No podían igualar en absoluto el poder de las bolas de fuego del Emperador de la Ciudad Occidental.

Xie Lanzhi reflexionó un momento. Nunca antes había visto una medicina eficaz a base de semillas de fuego, así que no podía imaginar que requiriera combate real para funcionar. Recordando que aún le quedaban dos semillas de fuego, se las entregó a Xie Ji: «Toma estas, ábrelas y analiza los ingredientes».

Xie Ji escuchó que un petardo valía tres mil piezas de oro, y que dos petardos equivalían a la mitad de la fortuna de su familia.

Xie Ji sintió de inmediato una punzada de angustia: "Mariscal, ¿de verdad está dispuesto a hacer eso?"

"No se puede atrapar un lobo sin arriesgar a tu cachorro." Xie Lanzhi también estaba desconsolada.

Mientras los dos conversaban, Si Bogong salió y los vio susurrándose al oído.
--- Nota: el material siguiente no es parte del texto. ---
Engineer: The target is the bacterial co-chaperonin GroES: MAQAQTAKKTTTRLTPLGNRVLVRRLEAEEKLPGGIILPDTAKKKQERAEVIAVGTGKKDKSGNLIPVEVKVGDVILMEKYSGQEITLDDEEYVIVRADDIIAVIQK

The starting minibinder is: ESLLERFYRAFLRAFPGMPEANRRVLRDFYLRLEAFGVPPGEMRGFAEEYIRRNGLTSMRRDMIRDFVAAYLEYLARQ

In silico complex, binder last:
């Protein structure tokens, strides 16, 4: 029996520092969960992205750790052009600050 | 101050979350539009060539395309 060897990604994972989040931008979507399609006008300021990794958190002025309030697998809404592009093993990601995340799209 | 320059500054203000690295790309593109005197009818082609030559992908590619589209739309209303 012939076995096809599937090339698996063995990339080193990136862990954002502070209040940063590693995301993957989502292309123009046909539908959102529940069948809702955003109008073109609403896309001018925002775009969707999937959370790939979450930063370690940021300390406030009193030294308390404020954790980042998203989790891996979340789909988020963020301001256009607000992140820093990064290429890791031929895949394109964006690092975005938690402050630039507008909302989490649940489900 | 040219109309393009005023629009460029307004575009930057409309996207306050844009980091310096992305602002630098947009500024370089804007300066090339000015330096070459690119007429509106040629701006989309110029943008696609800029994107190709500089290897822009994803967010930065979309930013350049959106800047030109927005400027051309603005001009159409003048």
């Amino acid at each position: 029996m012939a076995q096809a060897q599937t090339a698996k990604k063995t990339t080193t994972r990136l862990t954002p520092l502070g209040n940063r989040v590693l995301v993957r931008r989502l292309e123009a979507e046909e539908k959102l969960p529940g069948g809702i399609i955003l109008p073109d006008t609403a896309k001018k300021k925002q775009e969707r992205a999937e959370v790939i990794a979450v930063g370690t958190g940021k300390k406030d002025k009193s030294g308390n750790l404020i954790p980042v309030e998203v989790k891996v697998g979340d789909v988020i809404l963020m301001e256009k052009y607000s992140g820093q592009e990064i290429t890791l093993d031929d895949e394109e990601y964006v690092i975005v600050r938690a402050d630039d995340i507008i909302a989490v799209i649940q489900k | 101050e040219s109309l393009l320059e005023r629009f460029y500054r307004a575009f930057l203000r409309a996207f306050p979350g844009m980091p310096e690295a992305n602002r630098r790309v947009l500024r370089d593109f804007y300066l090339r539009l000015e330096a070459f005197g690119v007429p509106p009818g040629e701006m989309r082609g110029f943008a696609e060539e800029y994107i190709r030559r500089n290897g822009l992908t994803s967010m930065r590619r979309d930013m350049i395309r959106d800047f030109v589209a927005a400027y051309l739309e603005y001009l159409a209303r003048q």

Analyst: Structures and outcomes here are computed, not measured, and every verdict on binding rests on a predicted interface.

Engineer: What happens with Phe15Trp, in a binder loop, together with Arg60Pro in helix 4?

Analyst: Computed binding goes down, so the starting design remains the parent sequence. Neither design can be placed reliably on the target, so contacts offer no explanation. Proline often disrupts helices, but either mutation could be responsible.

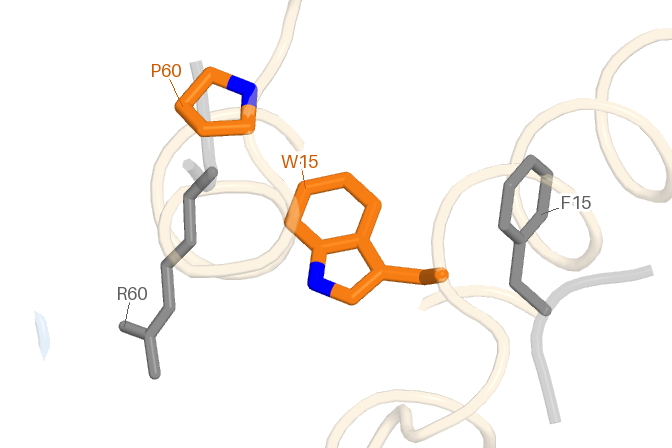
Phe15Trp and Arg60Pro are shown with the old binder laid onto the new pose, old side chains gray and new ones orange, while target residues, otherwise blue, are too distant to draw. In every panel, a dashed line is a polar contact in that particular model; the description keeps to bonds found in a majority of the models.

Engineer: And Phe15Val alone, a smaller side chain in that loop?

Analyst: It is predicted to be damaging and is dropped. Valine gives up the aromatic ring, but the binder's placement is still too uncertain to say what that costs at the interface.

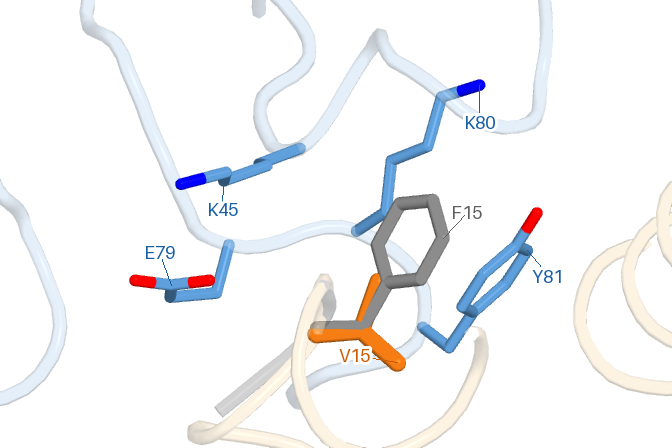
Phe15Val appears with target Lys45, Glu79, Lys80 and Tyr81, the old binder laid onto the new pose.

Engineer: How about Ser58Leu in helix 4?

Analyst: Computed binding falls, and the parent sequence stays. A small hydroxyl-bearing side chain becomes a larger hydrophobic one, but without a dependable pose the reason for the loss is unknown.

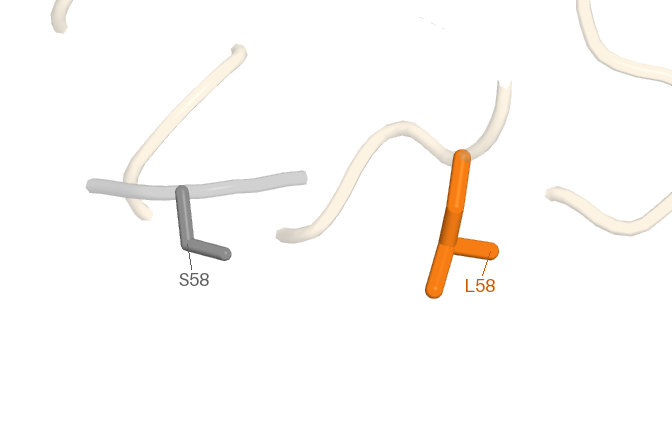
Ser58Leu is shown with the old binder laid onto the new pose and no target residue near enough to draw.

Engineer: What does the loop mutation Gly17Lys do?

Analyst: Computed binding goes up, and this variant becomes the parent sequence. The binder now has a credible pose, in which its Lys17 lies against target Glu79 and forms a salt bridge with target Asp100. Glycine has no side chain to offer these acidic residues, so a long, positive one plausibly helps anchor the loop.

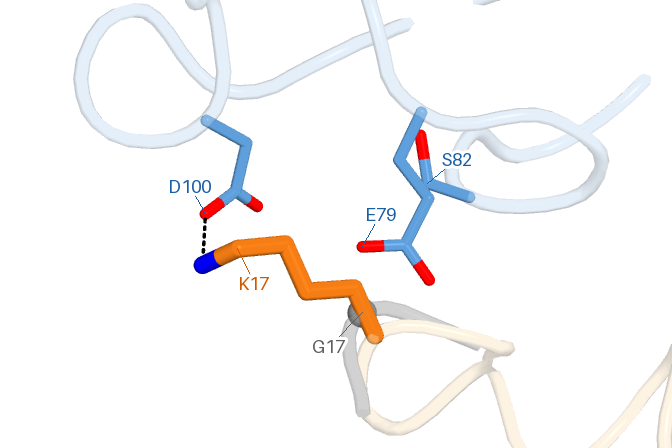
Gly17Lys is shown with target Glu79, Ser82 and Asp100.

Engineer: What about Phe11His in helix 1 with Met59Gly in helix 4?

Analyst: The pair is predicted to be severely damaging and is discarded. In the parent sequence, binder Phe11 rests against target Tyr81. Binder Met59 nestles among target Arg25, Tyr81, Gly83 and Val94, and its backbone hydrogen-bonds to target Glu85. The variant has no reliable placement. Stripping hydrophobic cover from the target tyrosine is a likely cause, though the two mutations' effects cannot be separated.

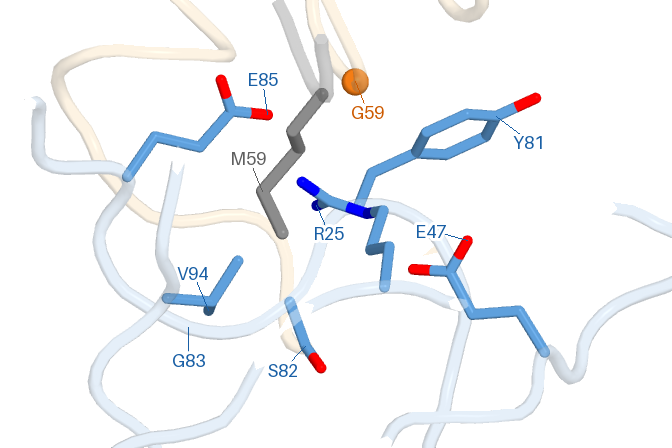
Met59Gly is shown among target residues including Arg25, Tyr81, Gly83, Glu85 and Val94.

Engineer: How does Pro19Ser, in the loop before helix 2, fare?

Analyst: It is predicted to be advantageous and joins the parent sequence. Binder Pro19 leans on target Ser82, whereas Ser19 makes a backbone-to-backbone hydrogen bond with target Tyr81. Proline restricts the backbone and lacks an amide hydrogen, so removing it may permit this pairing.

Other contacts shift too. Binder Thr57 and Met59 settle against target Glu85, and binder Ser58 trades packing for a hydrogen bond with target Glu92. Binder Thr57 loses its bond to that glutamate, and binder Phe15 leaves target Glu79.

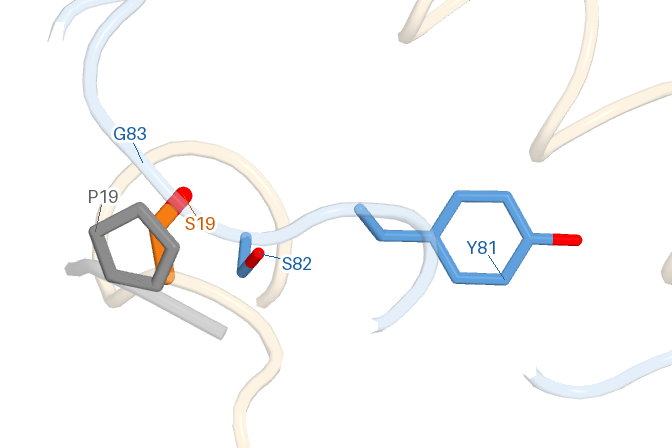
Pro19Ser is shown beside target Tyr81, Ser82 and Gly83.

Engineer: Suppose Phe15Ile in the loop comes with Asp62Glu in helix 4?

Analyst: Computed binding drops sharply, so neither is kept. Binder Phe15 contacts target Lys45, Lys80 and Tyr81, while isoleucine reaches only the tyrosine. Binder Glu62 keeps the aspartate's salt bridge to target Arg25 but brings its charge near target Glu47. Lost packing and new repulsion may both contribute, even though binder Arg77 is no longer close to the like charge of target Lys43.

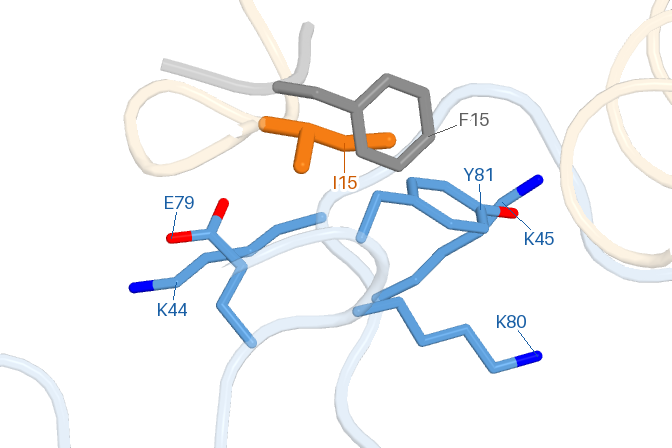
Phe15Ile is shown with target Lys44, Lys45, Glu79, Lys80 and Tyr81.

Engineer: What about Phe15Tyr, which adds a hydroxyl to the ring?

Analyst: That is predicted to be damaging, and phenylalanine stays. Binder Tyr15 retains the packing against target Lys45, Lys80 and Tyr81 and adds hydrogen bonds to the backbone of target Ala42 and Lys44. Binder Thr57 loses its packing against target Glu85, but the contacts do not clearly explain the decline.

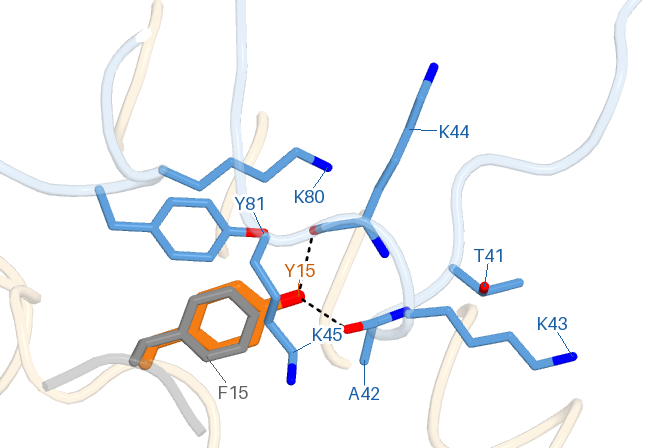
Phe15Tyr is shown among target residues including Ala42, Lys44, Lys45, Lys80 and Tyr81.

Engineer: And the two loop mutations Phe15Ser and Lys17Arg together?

En particular, la expresión de alegría del mariscal era como la de una sobrina que recibe cacahuetes.

Por un instante, Si Bogong se quedó aturdido, viendo sombras similares en las dos personas.

"Maestro Si, ¿ha terminado de hablar?", le saludó Xie Lanzhi.

Si Bogong dijo: "Se han explicado los detalles básicos. A continuación, iré a la residencia de la familia Si".

"Me retiro ahora."

Xie Lanzhi lo acompañó un rato, luego se dio la vuelta y le indicó a Xie Ji que hiciera algo: "Has trabajado para mí en el almacén de bomberos durante tanto tiempo, has trabajado duro. Ahora muchos en la tribu se están relajando, así que vuelve y haz lo que te corresponde".

"No te demores lo más mínimo."

Los ojos de Xie Ji brillaron, e inclinó la cabeza diciendo: "Tu subordinado obedece".

Su tarea era sencilla: hacer lo que él quería hacer, que era también lo que el mariscal necesitaba.

Ahora que Xie Guang, un artista marcial, ha alcanzado gran notoriedad, la mayoría de los asuntos problemáticos recaen sobre él, dejando que Xie Ji se encargue del resto sin esfuerzo.

Cualquiera con buen ojo puede ver que Wu Qiucheng era un colaborador cercano del mariscal. Aunque ostentaba el cargo de viceministro de Guerra, en realidad era su estratega.

Xie Ji lamenta haber perdido a Wu Qiu.

Tras la marcha de Xie Ji, la familia Xie se sumió en un gran revuelo incluso antes de que terminara el día.

Debido a que Xie Ji estaba reuniendo a los miembros de su clan y adoptando una postura inflexible para presionar a Xie Zhu a que se convirtiera en rey, incluso invitó a Jing Chen al salón del clan Xie para discutir el asunto juntos, con la esperanza de obtener la ayuda de Jing Chen.